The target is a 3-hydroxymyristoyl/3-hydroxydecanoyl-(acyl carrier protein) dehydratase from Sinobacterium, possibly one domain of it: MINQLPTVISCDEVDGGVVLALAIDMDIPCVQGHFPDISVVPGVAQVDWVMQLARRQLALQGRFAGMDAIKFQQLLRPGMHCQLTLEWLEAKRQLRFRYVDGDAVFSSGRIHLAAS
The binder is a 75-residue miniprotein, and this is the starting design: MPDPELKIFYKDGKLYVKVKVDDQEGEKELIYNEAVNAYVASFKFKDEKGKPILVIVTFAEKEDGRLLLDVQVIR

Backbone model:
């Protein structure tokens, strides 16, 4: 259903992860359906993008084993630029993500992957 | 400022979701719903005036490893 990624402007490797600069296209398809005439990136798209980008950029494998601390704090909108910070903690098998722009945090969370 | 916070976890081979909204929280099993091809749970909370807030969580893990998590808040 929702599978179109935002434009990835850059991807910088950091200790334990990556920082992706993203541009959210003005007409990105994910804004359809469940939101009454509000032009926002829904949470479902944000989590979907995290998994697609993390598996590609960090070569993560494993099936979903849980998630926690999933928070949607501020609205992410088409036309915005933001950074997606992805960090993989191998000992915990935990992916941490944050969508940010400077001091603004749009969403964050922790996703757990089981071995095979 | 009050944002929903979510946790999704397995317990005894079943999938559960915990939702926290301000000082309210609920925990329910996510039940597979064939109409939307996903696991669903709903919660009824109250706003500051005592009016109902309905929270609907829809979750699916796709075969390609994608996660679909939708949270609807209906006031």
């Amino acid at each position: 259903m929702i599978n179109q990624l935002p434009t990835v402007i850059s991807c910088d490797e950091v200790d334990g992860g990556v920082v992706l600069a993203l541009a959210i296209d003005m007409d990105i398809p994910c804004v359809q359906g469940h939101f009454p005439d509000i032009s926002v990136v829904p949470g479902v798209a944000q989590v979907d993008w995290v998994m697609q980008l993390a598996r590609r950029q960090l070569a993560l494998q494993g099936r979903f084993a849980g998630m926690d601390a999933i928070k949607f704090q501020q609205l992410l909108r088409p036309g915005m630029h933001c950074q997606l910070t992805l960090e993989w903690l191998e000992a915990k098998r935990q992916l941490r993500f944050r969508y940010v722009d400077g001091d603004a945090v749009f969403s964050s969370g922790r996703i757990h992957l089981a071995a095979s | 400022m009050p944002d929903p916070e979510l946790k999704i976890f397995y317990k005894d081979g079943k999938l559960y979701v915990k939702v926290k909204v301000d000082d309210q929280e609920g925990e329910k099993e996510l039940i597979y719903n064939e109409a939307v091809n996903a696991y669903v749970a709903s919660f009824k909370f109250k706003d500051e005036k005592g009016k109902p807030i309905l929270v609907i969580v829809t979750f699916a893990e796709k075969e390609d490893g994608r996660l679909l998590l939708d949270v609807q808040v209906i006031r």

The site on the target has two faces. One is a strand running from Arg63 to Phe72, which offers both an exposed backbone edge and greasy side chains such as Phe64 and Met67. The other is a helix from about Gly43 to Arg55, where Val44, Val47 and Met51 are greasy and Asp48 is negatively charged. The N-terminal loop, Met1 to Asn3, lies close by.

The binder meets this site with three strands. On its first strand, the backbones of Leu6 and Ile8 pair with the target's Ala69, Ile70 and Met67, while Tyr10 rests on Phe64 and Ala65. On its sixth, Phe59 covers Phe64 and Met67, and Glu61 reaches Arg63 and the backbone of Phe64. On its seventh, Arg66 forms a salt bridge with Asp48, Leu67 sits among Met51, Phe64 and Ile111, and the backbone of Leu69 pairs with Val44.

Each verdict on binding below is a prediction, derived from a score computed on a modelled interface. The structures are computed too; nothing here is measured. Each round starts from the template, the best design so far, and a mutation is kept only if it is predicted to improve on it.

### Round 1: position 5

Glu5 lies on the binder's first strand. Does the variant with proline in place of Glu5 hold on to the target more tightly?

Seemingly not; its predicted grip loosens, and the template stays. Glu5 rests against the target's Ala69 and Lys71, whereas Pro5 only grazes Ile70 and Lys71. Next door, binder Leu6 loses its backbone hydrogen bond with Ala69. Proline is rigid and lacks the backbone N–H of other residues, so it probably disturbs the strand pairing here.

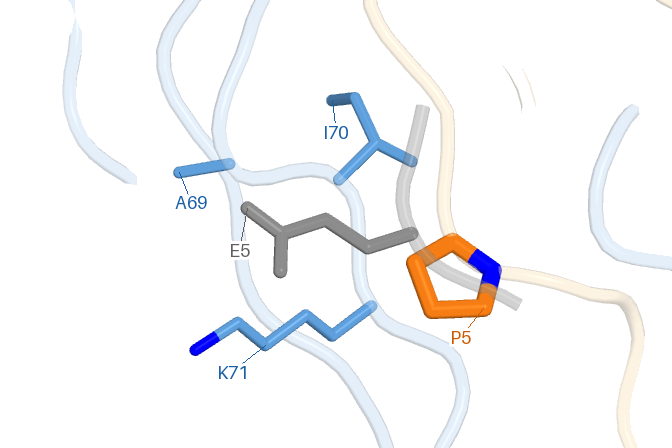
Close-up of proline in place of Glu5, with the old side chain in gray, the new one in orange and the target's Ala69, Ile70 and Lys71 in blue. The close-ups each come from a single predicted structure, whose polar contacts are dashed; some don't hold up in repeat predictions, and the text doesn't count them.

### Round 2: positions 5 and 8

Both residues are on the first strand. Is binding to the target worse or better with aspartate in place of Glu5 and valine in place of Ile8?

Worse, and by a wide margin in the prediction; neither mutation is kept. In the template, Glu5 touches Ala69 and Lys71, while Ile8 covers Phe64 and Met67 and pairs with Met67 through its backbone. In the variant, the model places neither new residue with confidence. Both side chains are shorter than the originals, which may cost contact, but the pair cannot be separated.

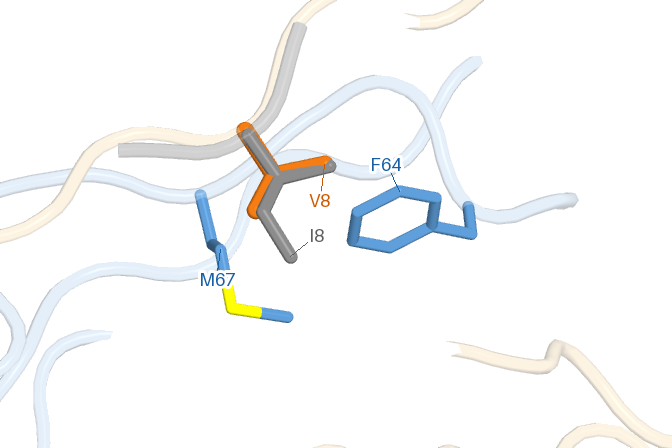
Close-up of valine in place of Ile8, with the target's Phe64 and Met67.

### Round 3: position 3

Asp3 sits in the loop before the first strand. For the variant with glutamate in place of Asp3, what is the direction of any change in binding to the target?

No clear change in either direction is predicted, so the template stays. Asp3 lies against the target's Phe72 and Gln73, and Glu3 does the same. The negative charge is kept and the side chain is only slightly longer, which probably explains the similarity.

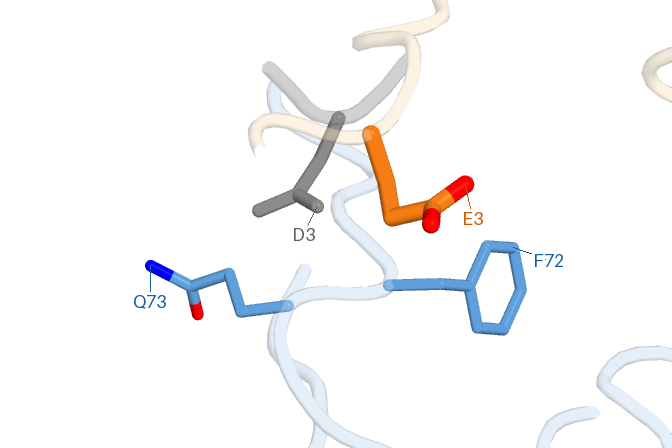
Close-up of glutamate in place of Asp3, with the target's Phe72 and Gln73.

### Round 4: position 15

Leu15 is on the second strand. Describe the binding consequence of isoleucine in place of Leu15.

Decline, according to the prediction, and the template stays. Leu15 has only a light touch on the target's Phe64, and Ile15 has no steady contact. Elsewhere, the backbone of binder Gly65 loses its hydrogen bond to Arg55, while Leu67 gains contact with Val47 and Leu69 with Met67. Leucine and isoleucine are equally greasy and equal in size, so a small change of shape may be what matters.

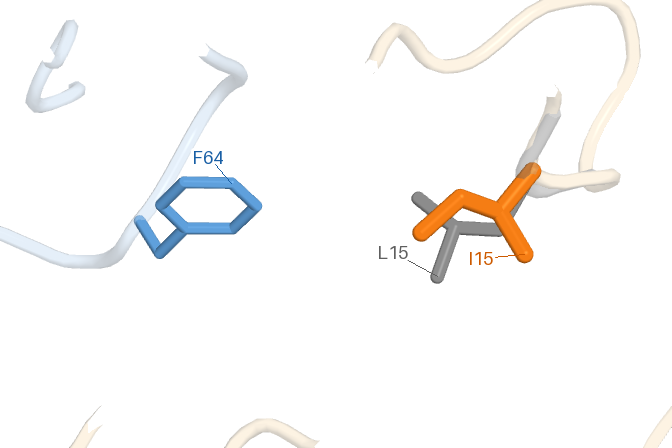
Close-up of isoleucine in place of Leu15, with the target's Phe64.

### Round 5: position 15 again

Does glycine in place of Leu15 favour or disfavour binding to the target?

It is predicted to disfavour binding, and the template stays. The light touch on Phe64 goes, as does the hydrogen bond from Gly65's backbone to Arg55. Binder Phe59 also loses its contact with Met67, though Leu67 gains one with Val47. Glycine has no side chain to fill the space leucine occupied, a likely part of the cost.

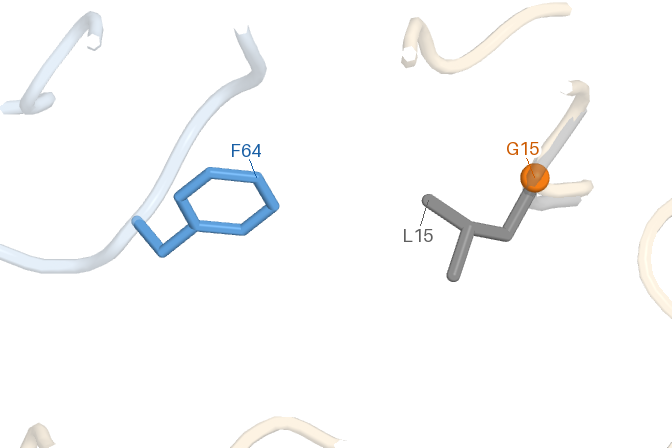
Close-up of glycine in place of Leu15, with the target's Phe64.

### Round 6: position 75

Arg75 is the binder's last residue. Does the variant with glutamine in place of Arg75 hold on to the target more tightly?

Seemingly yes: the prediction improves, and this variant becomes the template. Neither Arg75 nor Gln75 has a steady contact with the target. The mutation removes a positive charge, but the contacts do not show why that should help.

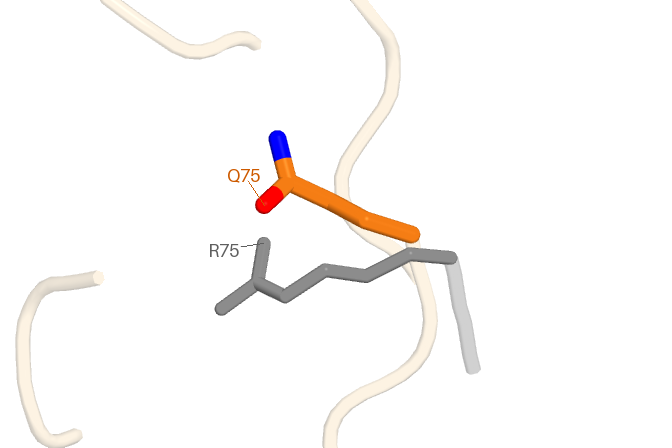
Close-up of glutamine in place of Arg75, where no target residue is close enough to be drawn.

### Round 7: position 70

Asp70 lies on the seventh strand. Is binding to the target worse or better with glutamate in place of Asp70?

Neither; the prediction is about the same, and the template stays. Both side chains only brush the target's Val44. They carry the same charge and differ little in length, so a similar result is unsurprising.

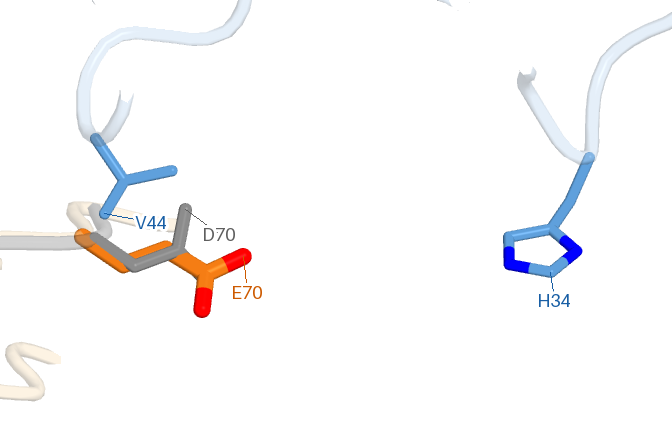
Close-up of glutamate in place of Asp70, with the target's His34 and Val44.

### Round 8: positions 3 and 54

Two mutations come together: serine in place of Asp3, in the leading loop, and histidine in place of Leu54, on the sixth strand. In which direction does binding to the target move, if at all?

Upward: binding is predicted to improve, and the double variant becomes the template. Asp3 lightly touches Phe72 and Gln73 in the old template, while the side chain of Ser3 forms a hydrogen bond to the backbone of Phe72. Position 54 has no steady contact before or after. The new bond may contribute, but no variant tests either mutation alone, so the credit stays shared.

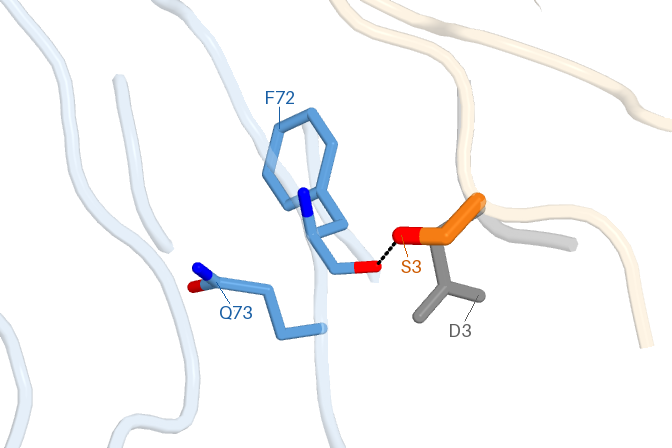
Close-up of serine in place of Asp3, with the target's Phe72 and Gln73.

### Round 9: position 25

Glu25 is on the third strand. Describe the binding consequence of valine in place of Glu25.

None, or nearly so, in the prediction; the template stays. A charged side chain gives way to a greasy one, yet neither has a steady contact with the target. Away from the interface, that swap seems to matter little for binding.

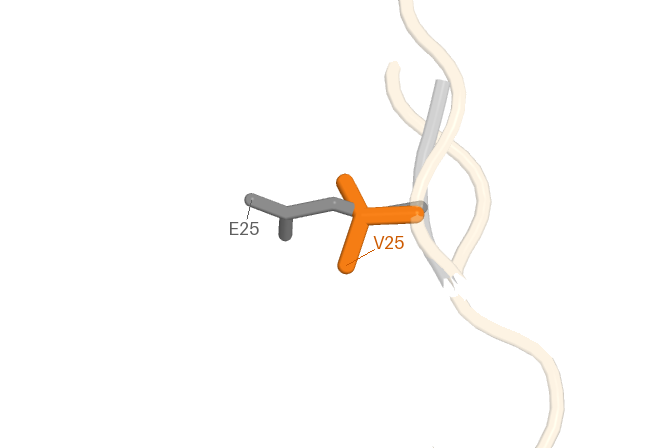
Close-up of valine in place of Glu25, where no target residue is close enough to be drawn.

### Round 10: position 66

·····

_PROBLEM DETAILS_
The answer consists solely of the lines from the one holding "None, or nearly" through the last line of the entries above, set down verbatim, without any pictures.

_RESULT BELOW_
None, or nearly so, in the prediction; the template stays. A charged side chain gives way to a greasy one, yet neither has a steady contact with the target. Away from the interface, that swap seems to matter little for binding.

Close-up of valine in place of Glu25, where no target residue is close enough to be drawn.

### Round 10: position 66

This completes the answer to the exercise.